### Task item
Among the lines below, restate word for word only those from the line with "## Step 1: F11E and Q25F" through the line with "This pair was", with both end lines kept.

### Supplied data
=== Begin Enclosure ===

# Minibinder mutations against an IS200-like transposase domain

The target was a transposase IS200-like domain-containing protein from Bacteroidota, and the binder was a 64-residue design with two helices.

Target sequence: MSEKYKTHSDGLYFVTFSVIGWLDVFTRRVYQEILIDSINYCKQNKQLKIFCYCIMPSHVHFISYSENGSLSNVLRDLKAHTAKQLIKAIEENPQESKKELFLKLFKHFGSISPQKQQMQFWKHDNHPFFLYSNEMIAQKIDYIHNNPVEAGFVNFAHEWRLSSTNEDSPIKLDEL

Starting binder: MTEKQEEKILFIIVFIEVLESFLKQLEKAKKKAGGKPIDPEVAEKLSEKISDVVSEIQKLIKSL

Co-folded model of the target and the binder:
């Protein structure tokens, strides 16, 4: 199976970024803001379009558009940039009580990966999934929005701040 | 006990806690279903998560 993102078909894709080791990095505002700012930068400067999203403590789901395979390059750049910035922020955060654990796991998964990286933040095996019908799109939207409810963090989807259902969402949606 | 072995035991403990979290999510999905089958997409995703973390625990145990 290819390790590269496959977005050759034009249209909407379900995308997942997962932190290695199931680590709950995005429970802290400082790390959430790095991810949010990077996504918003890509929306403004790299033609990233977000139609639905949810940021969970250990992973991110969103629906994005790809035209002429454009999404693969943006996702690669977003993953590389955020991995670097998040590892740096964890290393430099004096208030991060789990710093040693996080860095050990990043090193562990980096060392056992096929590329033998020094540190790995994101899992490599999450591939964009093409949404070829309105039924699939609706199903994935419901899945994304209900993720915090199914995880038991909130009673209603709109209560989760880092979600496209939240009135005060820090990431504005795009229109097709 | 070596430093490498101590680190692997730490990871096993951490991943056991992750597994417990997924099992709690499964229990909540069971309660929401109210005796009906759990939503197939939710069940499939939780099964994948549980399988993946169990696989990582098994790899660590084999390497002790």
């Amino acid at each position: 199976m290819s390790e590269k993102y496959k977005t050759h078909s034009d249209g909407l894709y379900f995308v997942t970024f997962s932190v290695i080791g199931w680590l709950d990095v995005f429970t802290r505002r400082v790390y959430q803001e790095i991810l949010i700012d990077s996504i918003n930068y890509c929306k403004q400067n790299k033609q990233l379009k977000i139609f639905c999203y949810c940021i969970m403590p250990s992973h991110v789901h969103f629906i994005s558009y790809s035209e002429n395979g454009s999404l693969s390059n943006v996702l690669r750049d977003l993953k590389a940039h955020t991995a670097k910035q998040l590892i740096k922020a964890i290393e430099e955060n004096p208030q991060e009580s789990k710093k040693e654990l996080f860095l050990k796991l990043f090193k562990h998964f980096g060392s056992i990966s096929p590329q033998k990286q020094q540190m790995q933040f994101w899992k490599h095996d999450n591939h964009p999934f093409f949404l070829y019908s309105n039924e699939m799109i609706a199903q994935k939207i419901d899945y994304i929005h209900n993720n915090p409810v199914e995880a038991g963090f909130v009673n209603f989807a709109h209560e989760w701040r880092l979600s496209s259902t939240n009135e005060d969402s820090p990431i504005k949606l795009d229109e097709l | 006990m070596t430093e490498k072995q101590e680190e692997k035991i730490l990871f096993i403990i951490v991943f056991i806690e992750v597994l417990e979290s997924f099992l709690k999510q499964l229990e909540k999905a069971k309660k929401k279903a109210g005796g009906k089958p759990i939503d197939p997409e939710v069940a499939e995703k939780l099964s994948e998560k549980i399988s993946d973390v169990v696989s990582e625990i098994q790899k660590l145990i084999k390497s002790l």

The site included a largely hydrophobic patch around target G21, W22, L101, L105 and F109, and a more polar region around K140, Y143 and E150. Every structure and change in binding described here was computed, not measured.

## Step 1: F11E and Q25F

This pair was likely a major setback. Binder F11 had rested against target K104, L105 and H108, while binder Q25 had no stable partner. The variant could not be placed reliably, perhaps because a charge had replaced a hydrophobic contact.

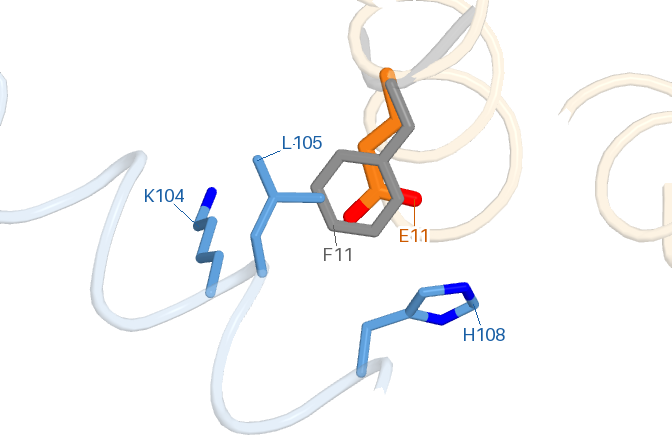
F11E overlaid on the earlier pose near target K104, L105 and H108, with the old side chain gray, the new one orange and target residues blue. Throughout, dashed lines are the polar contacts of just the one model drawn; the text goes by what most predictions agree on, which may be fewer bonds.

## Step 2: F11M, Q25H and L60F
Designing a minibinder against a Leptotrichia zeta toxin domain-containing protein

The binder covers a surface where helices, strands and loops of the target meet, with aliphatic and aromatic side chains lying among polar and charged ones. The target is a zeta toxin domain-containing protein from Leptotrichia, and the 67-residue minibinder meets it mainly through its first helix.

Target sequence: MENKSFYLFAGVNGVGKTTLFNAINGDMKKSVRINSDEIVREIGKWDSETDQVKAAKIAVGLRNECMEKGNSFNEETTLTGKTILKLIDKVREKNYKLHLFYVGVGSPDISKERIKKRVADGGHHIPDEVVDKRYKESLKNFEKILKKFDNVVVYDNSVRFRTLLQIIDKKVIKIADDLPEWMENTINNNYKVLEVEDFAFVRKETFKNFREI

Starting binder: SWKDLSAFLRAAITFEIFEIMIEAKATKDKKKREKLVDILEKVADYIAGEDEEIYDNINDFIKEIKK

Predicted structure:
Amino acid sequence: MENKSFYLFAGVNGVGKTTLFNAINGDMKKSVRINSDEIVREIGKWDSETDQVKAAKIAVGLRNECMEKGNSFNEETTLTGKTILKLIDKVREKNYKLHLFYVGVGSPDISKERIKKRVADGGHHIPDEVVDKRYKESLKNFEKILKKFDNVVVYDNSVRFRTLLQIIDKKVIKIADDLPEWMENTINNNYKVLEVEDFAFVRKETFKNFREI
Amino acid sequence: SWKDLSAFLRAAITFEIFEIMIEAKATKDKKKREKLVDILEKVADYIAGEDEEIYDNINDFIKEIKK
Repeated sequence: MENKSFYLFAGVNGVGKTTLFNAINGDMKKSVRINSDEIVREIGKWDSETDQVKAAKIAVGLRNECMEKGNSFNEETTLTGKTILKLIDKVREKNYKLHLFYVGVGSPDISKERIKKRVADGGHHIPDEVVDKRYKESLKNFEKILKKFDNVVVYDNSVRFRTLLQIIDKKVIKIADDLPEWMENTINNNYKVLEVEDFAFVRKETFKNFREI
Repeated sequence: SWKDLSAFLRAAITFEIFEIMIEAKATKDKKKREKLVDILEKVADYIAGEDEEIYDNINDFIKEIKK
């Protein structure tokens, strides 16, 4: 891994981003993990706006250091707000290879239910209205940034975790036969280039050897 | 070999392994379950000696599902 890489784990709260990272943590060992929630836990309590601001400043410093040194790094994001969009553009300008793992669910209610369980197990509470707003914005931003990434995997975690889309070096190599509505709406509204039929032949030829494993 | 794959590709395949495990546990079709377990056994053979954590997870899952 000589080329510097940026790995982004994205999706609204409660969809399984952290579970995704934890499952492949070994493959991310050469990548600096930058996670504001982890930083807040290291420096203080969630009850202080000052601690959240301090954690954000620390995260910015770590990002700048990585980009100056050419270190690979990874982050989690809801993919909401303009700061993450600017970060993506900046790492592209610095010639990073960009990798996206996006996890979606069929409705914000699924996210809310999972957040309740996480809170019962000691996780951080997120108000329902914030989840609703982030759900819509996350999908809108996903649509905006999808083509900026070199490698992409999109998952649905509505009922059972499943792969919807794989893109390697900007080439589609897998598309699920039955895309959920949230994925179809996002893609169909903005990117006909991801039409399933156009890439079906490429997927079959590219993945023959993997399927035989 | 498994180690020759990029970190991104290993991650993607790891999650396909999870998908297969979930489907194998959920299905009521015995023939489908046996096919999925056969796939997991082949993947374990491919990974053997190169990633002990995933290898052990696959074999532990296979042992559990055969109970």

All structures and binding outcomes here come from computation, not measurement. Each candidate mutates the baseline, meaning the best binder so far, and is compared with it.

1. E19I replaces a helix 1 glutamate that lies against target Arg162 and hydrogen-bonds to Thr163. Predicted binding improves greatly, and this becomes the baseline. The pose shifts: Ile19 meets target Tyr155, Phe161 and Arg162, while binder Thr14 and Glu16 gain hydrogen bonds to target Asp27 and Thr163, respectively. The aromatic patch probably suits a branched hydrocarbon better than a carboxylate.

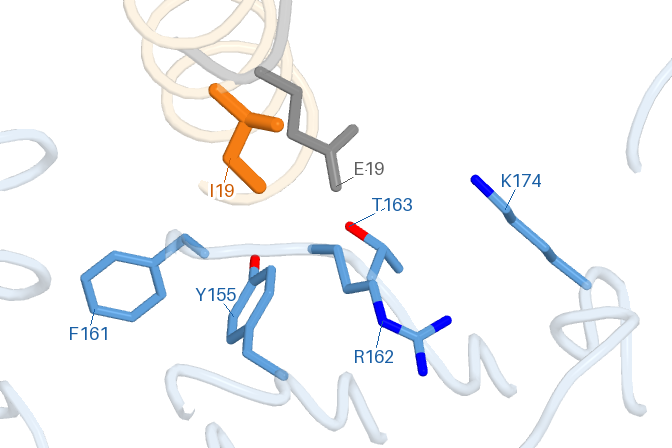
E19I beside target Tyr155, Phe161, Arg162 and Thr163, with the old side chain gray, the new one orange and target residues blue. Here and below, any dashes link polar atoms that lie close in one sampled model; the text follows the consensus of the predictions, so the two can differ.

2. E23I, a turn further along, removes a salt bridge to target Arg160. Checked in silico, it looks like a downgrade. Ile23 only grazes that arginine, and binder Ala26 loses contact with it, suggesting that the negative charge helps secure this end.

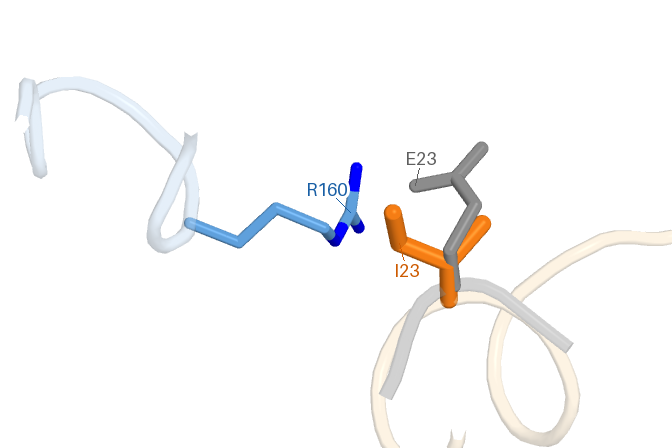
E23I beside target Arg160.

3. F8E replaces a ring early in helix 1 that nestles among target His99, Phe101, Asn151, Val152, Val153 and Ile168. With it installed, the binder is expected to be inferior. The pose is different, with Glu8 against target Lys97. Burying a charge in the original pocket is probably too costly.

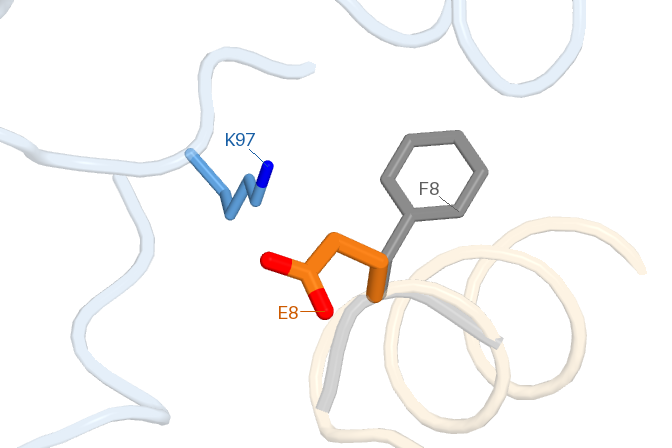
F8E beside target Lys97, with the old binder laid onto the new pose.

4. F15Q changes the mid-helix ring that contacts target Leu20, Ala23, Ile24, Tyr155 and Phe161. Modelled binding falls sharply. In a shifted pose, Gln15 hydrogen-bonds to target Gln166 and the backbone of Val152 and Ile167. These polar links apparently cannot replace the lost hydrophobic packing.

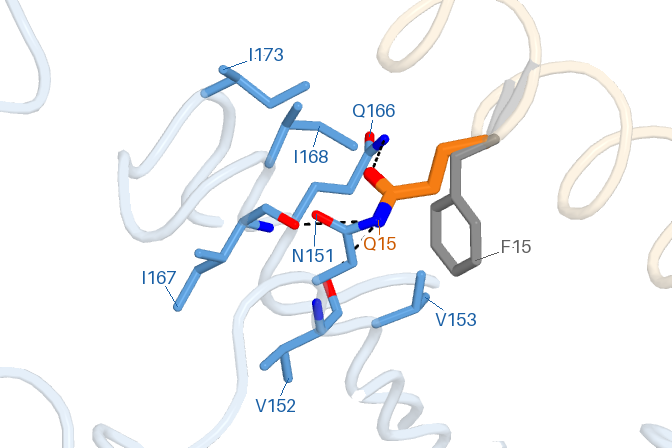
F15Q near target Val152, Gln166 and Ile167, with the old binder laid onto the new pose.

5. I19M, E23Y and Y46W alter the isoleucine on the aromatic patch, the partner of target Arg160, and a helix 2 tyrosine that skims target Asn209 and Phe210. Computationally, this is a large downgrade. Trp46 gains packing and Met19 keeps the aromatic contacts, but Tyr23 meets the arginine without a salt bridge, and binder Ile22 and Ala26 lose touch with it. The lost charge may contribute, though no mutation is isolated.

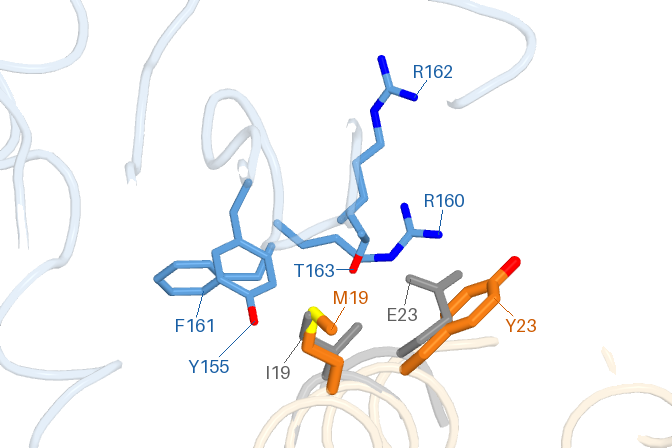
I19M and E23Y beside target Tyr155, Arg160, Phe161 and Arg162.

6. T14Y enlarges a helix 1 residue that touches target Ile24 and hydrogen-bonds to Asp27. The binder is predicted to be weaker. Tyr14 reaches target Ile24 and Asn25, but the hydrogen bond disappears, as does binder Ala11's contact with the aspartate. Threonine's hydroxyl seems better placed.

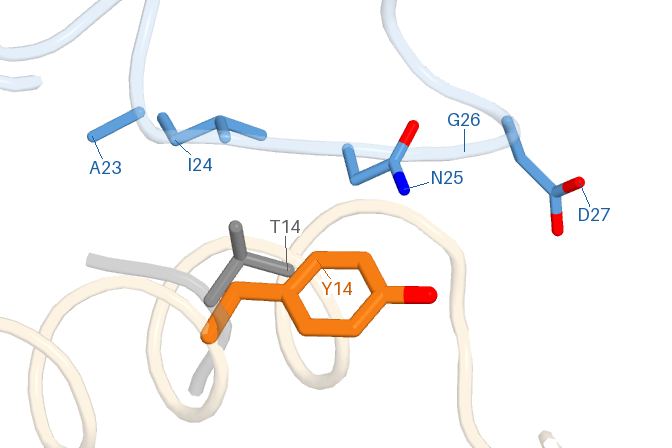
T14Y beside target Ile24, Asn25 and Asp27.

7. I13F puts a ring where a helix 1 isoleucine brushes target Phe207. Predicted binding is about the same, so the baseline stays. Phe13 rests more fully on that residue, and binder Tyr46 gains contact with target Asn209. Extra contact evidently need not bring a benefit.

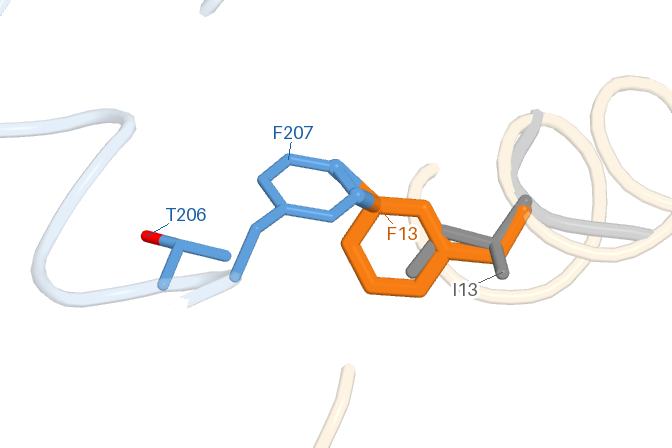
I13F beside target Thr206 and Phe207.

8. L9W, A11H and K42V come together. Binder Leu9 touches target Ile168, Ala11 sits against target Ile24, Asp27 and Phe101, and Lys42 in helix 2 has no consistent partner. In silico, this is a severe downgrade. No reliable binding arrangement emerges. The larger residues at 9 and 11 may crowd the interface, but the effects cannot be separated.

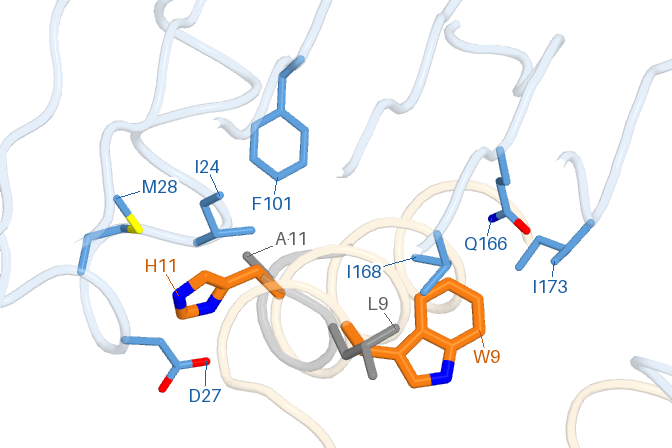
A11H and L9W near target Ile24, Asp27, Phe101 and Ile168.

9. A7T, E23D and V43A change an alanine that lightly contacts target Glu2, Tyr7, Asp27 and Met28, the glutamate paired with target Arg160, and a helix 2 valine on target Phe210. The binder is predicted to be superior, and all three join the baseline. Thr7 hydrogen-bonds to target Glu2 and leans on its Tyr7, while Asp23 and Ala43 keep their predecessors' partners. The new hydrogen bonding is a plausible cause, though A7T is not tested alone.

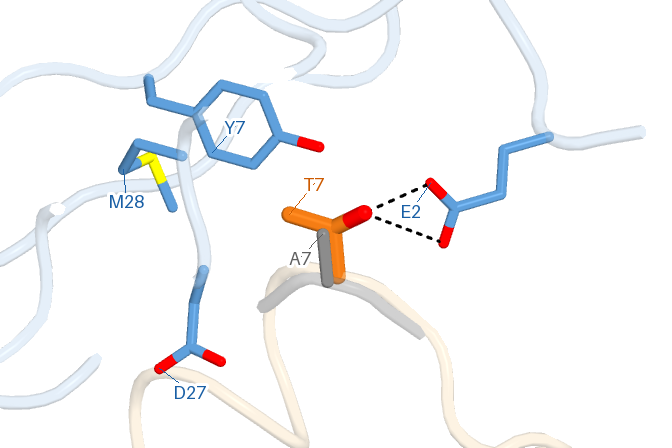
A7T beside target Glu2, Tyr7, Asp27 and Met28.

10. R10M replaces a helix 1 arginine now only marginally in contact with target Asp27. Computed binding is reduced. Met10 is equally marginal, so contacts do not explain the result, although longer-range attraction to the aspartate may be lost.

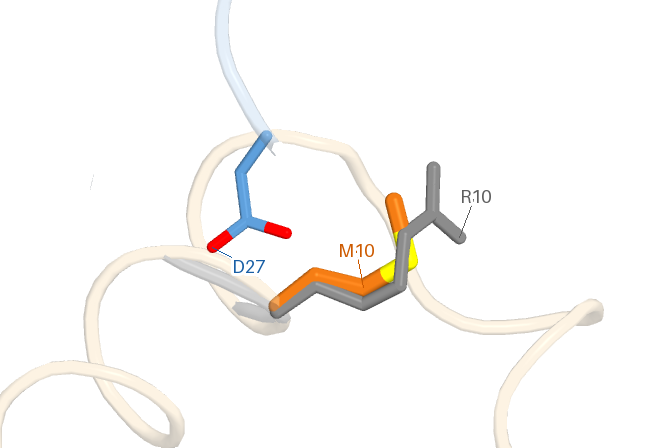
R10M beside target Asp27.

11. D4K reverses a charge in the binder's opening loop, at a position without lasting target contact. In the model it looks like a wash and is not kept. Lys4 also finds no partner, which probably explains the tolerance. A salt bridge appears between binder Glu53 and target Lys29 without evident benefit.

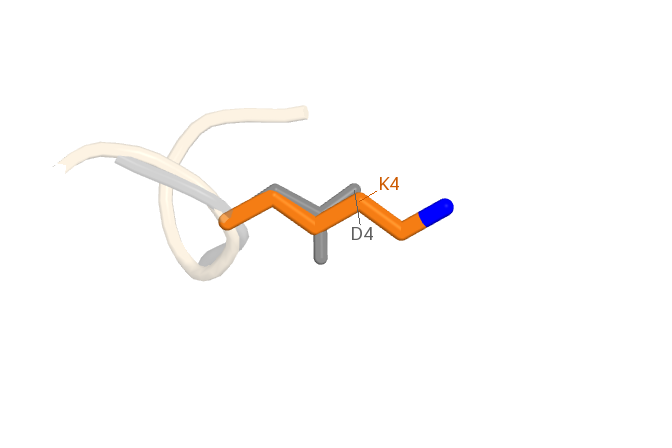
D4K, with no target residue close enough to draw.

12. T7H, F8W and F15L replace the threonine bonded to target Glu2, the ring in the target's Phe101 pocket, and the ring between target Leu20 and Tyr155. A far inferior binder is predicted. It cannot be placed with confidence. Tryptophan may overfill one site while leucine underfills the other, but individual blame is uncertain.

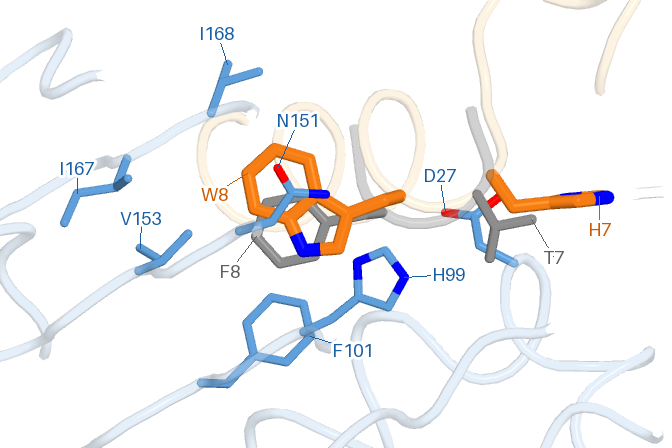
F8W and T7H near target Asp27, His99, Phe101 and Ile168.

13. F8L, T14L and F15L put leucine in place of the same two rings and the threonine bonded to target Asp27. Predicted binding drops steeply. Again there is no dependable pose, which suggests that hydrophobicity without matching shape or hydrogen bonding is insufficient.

=== End Enclosure ===

### Answer area
## Step 1: F11E and Q25F

This pair was likely a major setback. Binder F11 had rested against target K104, L105 and H108, while binder Q25 had no stable partner. The variant could not be placed reliably, perhaps because a charge had replaced a hydrophobic contact.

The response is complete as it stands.